Материал опубликован в № 5 печатной версии газеты «Культура» от 27 мая 2021 года.

Русская иконопись, как и церковное искусство в целом, на протяжении веков остается ориентированной на традицию. Что происходит в современной иконописи? Имеет ли церковное искусство право на эксперимент и готово ли к этому общество? Как выстраивать диалог с современным зрителем? Об этом мы поговорили с известным иконописцем Филиппом Давыдовым, основателем иконописной мастерской «Живая традиция».

— Что сегодня происходит с иконописью? Она жестко следует канонам или все-таки постепенно меняется?

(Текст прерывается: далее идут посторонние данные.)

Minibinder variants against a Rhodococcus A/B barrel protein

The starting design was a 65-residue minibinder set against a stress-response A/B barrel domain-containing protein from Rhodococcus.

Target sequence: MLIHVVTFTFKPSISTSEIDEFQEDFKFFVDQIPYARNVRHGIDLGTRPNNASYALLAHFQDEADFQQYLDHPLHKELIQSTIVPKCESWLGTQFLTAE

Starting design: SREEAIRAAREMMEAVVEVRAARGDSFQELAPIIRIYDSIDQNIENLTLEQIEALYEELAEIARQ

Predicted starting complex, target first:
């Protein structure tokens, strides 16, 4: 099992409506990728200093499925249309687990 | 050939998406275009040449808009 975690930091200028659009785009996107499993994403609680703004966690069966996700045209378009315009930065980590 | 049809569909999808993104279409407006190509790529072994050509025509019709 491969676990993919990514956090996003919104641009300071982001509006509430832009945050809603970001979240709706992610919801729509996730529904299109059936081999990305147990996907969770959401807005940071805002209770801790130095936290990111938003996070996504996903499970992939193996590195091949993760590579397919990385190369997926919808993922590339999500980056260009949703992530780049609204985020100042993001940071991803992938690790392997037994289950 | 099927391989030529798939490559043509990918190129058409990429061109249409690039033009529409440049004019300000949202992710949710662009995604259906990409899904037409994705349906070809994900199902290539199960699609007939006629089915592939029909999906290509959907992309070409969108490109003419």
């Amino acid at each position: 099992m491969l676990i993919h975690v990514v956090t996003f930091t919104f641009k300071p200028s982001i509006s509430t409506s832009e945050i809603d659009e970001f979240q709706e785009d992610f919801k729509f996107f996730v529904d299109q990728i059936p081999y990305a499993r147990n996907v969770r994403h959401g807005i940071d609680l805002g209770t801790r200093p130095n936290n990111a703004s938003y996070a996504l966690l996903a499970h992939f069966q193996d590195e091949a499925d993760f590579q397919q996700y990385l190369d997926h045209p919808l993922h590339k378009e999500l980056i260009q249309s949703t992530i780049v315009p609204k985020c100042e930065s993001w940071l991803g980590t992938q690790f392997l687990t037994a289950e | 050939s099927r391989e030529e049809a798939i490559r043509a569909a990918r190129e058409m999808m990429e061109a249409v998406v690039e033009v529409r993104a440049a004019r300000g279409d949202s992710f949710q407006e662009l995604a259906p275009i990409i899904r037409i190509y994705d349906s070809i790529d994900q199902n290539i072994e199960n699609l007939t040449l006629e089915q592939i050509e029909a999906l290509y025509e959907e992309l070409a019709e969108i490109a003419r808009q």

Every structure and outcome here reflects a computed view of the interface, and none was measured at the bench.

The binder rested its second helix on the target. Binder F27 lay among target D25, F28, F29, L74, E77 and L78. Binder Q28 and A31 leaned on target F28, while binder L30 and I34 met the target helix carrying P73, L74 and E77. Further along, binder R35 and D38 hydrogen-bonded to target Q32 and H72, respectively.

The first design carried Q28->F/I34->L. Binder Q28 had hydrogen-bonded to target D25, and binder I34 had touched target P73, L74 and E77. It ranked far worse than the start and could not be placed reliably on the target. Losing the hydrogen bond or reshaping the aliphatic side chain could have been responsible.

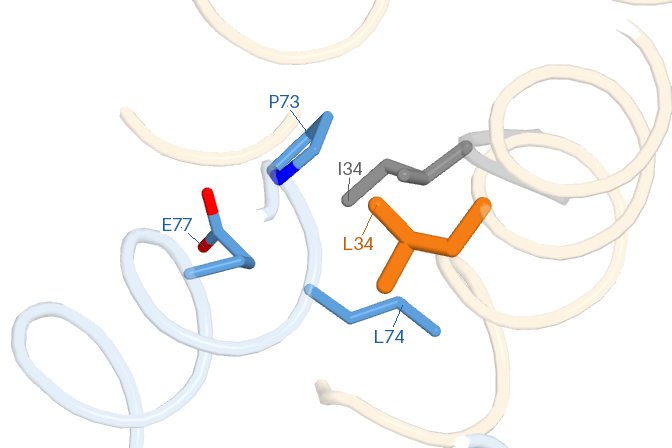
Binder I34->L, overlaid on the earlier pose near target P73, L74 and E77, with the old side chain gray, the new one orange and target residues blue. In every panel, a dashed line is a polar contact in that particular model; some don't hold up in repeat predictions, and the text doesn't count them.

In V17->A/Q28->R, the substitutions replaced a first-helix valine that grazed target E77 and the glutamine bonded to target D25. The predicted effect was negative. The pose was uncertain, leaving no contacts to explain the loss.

— Древнюю иконопись открыли в XIX веке. До того все искусство, предшествовавшее эпохе Возрождения, считали варварством. Художники, философы, богословы, обратившиеся в позапрошлом веке к иконописи, заметили, что она сильно отличается от привычных форм искусства. В итоге была придумана теория о том, что иконы создавались по жестким правилам. Однако этих правил в написанном виде не существует. Есть несколько постановлений Собора: например, касающихся запрета на изображение Бога-Отца. Но конкретных указаний на то, как должны выглядеть иконы, нет. Иконопись на протяжении своей истории претерпевала разные изменения. Икона XII века сильно отличается от иконы XIV столетия. Искусство всегда актуально: художники обращались к работам предшественников, однако не ставили перед собой задачу полностью воспроизводить свои образцы. Сегодня, с одной стороны, мы можем говорить об иконах и религиозных изображениях, которые создавали Васнецов и другие художники-академисты, обращавшиеся к византийскому наследию. С другой стороны — о тех, кто настаивает на непосредственном копировании образцов, так что существует два подхода. В 1980–1990-е художники еще не планировали зарабатывать на жизнь писанием икон, им было интересно понять, что делает образ иконой. Задача состояла не в том, чтобы скопировать сделанное предшественниками. Главное — постичь внутреннюю логику и принципы построения, позволяющие сделать образ для молитвы. Но с открытием большого количества храмов возникла потребность в быстром воспроизведении образцов. Скопировать из книжки — дешевле и оперативнее: это позволяет создать иконостас за несколько месяцев. В итоге именно спрос предопределил развитие современной иконописи.

— Должна ли икона искать диалога с современным человеком или для нее важнее диалог с вечностью?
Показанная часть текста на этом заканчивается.